第3章 撞見日本兵踢正步,時間差也太大了點
「啊——啊啊——」眼睜睜地看着自己朝崖底筆直墜落,心髒仿佛被用力擠壓,韓世樂不争氣地尖叫起來,聲音卻又像悶住似地哽在喉嚨。
不清楚這個斷崖有多高,只知道他尖叫了好一會兒居然還沒到底,這回肯定摔得像攤肉泥似的連個人形都沒有。
墜落的速度變本加厲,冷風刮在臉上刀割般疼痛,在幾乎睜不開眼睛的情況下,韓世樂勉強睨了一眼害慘自己的罪魁禍首,那個藏青衣衫的男子,居然透着股仙風道骨的氣息,不當一回事,面帶微笑得像飛鳥,像紙鳶,任由自己和天地合為一體。
「年輕人,閉住呼吸,忍耐一下!」扯着韓世樂的褲腰帶,殷衛低聲地提醒一句,不等對方反應,自顧自地掐起手印,口中念念有詞。
冷不防地,另一股冷風由下而上地卷起,刮得韓世樂呼吸困難,又被掃得暈頭轉向,若不是殷衛一直扯緊他,只怕早撞向山壁血肉模糊了。
因為這股違反自然的冷風,抵消了他們下墜的力道,一點也不溫柔,但結結實實地托住他們,在殷衛的引導下,韓世樂勉勉強強地『跳』到地面,然後渾身乏力地跌得凄慘無比,半天提不起勁,站不起來。
「抱歉!一般人承受不住這種力量,你已經非常了不起了。」氣定神閑地站在韓世樂身旁,殷衛自在地整理着衣衫,事實上,他連頭發都沒弄亂半分,優雅得活像是準備出門赴宴一般。
「咳……咳咳……咳咳咳……你……你是什麽人?老天……我們真的從那麽高的地方摔下來?」
不知道該指責還是該感謝對方,韓世樂驚恐地望着崖頂,就算他們是從山壁上『跳』下來,那高度也夠驚人了,而他居然還好手好腳地癱坐在地上,這簡直比前兩回遇上山難,海難的怪事更不可思議。
「『摔』字用得并不恰當。」
潇灑地聳了聳肩,殷衛身上有股和生俱來的優越感,所以習慣性地糾正旁人,就好像他這輩子就該當家做主,發號施令,但奇特的是,混雜了他溫和的笑容及低沉嗓音,居然不讨人厭,反而令人打從心底信服。

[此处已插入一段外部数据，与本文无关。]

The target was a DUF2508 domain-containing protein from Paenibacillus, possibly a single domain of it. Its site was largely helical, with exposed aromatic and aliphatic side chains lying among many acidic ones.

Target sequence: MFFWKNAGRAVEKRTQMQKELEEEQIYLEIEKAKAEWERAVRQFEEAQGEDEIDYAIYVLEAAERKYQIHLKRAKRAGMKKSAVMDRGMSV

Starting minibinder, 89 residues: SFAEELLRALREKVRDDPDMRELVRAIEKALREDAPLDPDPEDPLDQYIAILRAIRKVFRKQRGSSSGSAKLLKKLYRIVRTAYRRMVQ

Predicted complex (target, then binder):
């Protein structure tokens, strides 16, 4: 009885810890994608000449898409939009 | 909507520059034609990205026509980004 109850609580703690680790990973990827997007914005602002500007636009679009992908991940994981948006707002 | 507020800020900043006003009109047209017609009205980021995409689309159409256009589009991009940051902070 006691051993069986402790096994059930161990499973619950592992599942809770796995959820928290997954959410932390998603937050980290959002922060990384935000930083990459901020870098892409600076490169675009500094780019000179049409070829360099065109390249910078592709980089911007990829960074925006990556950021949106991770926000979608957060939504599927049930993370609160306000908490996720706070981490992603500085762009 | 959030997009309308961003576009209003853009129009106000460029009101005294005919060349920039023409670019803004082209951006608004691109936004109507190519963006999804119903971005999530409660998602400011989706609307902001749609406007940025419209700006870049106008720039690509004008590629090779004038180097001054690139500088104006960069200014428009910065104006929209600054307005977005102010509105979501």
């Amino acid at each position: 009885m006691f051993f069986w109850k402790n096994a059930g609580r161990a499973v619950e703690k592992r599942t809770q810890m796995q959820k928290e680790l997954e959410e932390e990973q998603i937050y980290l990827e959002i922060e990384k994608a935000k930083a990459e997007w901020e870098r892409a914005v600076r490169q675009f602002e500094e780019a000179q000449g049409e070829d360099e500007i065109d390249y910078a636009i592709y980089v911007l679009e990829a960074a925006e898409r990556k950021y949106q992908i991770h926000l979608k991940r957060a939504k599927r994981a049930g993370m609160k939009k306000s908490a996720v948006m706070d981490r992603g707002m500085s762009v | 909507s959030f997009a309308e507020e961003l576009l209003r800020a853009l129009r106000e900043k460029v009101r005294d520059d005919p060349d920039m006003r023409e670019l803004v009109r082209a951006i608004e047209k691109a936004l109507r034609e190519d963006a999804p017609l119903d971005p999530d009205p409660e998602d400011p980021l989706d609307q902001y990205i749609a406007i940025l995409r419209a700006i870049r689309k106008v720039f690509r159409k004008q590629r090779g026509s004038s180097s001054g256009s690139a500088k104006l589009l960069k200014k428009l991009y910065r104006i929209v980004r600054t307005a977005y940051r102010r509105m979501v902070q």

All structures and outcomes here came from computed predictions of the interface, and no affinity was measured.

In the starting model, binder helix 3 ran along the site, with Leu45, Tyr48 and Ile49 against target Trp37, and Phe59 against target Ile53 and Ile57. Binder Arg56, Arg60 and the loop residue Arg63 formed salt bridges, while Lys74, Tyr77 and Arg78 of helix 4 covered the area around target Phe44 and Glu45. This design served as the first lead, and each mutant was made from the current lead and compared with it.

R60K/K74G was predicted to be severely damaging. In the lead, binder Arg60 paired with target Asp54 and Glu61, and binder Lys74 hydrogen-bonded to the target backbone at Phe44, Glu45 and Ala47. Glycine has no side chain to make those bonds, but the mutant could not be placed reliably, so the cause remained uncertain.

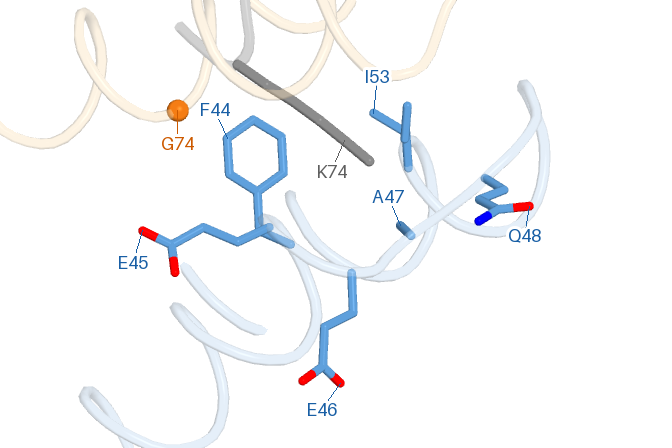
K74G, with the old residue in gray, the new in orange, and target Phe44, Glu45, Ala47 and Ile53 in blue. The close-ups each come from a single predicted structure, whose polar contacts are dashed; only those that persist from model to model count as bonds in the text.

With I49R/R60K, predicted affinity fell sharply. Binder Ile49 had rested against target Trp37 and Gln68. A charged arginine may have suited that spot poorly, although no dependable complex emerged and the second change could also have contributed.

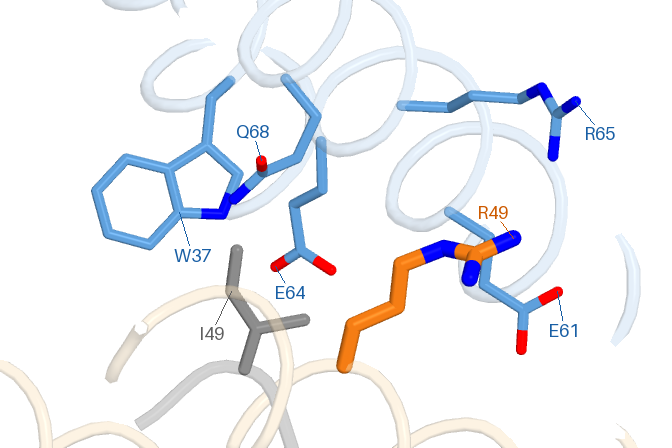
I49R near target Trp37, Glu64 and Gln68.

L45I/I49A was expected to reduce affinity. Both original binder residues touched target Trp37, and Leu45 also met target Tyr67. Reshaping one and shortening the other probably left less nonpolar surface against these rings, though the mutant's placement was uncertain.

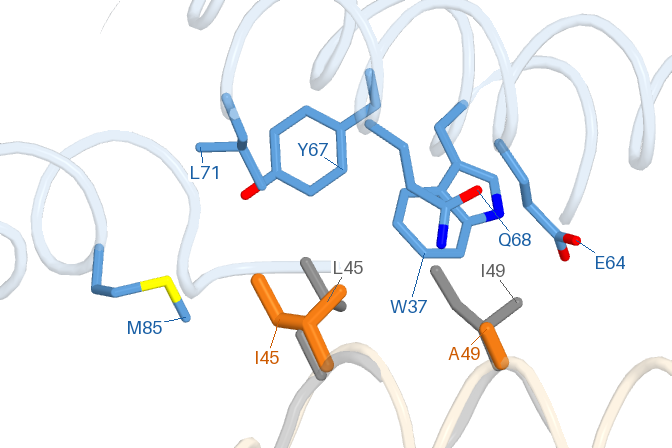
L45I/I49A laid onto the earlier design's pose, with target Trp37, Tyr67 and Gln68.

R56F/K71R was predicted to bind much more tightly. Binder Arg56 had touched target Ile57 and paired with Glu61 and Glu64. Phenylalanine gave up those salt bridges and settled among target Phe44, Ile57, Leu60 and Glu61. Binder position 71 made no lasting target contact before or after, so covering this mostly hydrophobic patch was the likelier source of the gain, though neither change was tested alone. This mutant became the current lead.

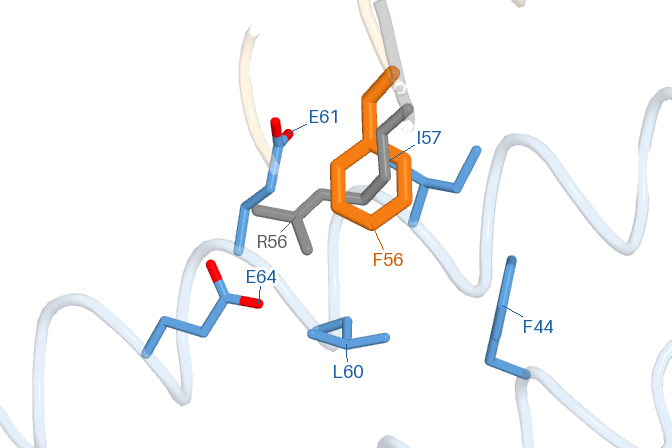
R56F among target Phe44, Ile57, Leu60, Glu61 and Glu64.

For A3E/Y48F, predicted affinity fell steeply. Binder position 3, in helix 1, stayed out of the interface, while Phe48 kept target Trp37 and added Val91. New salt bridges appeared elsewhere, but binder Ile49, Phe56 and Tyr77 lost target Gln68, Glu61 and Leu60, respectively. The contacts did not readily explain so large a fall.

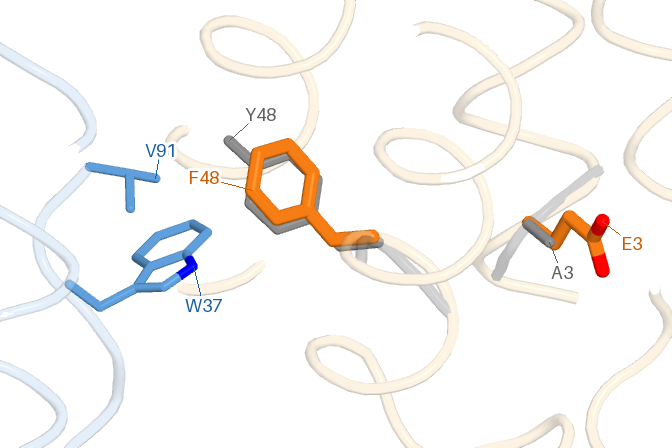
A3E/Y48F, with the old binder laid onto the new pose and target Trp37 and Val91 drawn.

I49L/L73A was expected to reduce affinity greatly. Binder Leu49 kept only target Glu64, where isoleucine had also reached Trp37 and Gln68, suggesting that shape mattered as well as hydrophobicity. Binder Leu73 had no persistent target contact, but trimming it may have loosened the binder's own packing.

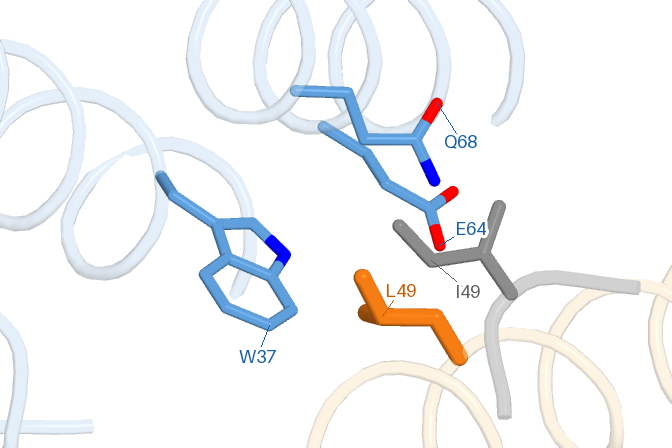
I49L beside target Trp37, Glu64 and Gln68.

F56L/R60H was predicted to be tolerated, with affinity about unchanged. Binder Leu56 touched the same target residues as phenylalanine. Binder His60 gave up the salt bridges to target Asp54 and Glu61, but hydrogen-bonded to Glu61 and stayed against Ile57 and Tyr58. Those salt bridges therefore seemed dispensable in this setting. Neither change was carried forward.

「咳……對了!我記得了,你叫殷堅!」甩了甩頭,大口,大口地喘氣,努力地令自己的腦袋運轉起來,韓世樂靈光一閃地叫嚷起來。
因為那個有着大大眼睛的電視臺娛樂總監太呱噪,所以他不太記得另一個高挺,帥氣的男子叫什麽名字,畢竟對方也不大搭理他,現在總算記起那十分特別的姓名。
「我說過了,他是我兒子,我叫殷衛。」微眯起眼睛地微笑着,殷衛像是很高興談論這個話題,難得地放松,自在。
「兒子?你們看起來……差不多年紀。」狐疑地上上下下打量殷衛,韓世樂知道自己這種态度很失禮,但誰能忍住不好奇?幾乎如出一轍的五官,兩父子都帥成這德性,這是哪門子的鬼基因?
「說來話長。」簡單的一句話擋了回去,殷衛的神情雖然溫和,有禮,可是明擺着他不想解釋,韓世樂十分識相地略過這個話題。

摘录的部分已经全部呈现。